Results and discussion

Results:
When total trihalomethanes and the 5 regulated haloacetic acids concentrations were divided into quartiles, no clear dose-response relationship was found with SGA. However, increased risk was observed when haloacetic concentrations were above the fourth quartile and when either trihalomethanes or haloacetic acids concentrations were above current water standards (adjusted OR = 1.5 [95% confidence interval = 1.1–1.9] and 1.4 [1.1–1.9], respectively). Inhalation and dermal absorption of trihalomethanes did not contribute to this risk, but a monotonic dose-response was found with haloacetic acids ingestion.
Confounding factors:
The following variables documented during the interview were considered: maternal age, maternal ethnicity, maternal education, annual household income, working status, marital status, prepregnancy body mass index, parity, history of chronic disease, medical problem during pregnancy, active and passive maternal smoking throughout the pregnancy, coffee and alcohol consumption, and risky occupational exposure.

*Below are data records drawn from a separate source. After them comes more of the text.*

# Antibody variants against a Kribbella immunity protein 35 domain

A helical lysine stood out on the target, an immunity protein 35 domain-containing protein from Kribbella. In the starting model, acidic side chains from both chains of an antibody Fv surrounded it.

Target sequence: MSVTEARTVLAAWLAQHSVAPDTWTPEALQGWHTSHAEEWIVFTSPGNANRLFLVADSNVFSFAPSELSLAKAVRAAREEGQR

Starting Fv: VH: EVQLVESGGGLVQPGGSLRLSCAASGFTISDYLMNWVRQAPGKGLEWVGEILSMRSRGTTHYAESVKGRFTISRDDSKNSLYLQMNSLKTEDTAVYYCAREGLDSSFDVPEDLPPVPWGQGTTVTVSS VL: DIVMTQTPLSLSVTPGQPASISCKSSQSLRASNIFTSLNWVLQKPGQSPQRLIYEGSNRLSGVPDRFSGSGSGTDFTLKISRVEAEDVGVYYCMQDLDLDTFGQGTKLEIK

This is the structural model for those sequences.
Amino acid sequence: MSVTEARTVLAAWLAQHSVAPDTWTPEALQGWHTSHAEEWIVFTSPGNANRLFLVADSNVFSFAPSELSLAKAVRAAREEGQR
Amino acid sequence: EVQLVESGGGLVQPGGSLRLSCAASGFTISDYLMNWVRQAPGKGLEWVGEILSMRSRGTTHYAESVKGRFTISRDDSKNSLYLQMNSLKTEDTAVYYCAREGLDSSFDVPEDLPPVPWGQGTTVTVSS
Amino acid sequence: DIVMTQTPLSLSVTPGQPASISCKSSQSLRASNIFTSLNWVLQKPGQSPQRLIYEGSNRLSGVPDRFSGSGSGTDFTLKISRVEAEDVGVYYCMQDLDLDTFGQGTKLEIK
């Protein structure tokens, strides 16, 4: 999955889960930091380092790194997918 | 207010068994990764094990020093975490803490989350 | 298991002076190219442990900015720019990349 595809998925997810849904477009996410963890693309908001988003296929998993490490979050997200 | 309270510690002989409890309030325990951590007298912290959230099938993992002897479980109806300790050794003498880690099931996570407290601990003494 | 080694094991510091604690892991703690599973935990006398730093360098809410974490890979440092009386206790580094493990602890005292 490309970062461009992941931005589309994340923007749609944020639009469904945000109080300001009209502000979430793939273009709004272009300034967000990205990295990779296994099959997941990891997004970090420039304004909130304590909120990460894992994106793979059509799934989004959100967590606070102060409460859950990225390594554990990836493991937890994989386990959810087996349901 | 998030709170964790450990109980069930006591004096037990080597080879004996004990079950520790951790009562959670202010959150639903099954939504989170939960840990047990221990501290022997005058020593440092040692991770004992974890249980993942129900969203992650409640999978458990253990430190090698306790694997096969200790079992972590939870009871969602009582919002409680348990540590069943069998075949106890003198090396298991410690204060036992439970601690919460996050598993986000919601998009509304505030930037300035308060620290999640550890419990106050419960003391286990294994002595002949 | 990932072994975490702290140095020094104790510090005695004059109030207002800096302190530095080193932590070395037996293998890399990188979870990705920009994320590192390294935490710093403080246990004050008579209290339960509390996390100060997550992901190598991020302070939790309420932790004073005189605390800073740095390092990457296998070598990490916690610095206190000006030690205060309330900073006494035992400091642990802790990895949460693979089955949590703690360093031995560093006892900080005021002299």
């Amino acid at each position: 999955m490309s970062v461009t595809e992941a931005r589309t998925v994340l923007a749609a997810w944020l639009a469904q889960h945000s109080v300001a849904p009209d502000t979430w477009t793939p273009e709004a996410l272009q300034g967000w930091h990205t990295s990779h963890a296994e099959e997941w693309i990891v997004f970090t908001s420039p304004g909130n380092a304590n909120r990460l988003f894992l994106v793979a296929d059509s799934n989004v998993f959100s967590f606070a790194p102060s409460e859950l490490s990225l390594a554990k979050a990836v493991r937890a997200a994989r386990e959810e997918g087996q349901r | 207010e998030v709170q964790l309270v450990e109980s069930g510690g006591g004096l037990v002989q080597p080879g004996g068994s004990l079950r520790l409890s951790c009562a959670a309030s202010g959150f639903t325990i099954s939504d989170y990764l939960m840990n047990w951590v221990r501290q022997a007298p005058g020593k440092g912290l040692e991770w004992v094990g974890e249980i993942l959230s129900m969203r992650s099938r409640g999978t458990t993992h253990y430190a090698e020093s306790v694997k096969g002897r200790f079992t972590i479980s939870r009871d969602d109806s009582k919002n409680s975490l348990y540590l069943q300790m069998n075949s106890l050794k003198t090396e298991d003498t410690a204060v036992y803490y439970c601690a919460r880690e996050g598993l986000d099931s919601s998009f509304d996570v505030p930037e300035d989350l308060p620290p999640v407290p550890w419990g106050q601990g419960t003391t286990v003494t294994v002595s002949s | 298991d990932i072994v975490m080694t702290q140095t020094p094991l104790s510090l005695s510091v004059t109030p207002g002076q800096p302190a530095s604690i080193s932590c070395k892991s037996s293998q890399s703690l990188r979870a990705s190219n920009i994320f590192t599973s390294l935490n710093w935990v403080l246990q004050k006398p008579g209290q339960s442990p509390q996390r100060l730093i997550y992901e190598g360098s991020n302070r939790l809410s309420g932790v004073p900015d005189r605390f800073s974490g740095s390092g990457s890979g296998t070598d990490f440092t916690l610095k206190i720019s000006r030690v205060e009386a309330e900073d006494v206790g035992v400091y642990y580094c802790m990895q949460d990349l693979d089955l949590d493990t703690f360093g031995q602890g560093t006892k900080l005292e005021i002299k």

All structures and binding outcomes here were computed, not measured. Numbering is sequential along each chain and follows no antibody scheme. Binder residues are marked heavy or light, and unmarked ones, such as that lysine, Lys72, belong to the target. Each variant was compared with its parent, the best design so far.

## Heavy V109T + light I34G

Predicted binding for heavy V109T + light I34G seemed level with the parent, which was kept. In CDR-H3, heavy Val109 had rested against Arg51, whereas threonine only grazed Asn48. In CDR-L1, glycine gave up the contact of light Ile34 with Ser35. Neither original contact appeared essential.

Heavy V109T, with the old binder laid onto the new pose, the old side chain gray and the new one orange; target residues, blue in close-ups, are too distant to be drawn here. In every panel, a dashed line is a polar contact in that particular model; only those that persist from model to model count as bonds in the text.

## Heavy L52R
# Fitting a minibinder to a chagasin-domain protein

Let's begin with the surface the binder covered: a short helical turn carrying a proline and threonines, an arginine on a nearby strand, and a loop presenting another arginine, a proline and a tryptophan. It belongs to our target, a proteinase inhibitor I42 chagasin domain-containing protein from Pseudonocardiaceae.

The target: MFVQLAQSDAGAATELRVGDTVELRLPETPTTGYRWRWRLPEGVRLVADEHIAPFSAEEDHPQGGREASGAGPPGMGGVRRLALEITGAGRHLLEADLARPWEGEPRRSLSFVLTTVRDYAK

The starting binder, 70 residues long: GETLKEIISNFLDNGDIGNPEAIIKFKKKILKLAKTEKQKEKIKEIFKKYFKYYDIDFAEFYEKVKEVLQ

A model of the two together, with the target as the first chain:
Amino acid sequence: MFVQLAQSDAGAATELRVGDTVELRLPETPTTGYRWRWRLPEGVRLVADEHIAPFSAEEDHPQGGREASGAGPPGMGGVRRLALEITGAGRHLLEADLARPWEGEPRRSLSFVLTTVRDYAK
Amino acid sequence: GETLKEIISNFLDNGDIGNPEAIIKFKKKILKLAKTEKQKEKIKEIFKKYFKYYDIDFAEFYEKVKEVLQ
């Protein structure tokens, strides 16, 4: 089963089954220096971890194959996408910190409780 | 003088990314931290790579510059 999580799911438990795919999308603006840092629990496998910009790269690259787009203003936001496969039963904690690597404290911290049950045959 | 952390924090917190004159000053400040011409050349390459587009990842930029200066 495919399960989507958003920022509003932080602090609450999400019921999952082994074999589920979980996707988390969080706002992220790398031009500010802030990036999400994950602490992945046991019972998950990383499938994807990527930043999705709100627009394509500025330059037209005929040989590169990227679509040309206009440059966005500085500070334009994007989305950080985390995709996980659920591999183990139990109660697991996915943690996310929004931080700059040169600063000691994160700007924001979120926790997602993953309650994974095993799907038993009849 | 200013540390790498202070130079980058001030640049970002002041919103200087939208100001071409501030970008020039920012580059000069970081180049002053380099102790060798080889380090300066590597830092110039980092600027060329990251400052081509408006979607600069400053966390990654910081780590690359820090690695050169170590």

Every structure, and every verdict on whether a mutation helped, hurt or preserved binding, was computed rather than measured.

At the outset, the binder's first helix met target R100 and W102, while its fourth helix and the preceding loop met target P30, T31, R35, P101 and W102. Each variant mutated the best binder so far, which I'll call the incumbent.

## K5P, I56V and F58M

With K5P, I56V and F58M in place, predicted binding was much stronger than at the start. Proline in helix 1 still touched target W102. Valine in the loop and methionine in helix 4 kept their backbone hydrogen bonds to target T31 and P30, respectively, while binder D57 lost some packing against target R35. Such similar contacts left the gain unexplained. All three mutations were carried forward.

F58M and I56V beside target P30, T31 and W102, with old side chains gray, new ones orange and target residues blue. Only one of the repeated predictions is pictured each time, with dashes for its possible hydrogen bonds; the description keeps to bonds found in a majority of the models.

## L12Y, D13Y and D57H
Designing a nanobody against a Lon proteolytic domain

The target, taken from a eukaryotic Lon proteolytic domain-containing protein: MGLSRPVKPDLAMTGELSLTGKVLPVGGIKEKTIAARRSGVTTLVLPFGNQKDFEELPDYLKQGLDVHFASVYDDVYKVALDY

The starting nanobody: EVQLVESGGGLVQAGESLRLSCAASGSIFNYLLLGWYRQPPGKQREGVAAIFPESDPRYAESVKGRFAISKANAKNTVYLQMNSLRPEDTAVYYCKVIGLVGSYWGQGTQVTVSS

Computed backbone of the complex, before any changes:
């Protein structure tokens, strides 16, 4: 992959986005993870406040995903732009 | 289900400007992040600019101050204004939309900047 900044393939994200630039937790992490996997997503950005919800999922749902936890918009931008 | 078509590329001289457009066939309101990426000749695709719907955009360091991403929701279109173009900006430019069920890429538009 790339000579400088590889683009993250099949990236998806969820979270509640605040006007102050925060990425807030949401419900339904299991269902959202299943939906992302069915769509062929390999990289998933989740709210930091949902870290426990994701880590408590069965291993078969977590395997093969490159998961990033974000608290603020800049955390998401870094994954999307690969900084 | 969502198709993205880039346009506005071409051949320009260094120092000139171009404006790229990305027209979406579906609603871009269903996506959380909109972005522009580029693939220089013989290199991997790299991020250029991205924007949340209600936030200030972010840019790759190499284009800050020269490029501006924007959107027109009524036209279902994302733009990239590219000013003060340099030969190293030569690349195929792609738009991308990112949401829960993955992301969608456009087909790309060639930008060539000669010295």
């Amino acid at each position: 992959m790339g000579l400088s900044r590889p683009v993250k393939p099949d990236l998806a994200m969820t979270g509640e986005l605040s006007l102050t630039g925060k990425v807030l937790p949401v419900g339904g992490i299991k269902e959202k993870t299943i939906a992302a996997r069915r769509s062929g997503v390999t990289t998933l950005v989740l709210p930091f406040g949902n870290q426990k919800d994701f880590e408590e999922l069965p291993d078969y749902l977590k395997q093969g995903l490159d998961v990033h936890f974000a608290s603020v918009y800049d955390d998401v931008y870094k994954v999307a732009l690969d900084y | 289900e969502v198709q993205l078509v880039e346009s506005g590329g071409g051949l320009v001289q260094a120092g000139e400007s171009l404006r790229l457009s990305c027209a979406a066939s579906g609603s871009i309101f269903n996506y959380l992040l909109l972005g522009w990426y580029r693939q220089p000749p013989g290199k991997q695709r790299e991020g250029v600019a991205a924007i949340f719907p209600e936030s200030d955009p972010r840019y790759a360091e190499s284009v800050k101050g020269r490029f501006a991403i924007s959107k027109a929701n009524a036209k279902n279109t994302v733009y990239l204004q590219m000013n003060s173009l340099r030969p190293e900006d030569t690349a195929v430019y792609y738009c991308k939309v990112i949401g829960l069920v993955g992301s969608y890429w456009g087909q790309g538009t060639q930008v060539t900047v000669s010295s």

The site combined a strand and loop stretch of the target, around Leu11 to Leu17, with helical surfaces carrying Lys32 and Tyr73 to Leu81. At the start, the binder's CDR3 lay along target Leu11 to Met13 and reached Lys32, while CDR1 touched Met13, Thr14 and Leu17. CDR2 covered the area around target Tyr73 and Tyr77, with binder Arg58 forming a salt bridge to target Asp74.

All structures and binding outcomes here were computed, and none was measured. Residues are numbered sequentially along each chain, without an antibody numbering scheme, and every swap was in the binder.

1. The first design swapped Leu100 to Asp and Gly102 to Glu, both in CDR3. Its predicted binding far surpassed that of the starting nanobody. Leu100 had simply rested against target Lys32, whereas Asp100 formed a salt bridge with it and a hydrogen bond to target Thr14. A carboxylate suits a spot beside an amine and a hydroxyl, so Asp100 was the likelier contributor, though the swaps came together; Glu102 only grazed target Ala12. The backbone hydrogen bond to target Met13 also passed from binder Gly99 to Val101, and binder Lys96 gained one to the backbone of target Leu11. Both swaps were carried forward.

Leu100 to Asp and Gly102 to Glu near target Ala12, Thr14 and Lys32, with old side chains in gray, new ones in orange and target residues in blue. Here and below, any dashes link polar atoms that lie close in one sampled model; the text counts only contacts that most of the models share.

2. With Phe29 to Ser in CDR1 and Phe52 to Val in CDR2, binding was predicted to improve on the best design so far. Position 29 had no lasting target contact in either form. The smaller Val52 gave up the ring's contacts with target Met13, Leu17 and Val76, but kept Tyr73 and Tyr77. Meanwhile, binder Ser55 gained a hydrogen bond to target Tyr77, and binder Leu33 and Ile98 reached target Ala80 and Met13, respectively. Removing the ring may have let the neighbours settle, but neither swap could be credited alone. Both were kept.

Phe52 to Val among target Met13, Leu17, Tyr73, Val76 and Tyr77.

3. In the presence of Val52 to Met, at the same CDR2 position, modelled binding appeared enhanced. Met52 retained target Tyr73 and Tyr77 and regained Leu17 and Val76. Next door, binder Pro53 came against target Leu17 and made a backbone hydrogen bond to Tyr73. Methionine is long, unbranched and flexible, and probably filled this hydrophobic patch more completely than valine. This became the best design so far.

Applicant's summary and conclusion

Conclusions:
Oral exposure to high levels of chlorination by-products in drinking water could be a risk factor for term SGA (Small for-Gestational-Age). In light of the consistent association with the oral route and a monotonic dose-response with haloacetic acids ingestion, this
study provides some support regarding the effects of nonvolatile haloacetic acids. However, this seems related to the presence of dichloro- and trichloroaectic acids rather than monochloroacetic acis (MCA).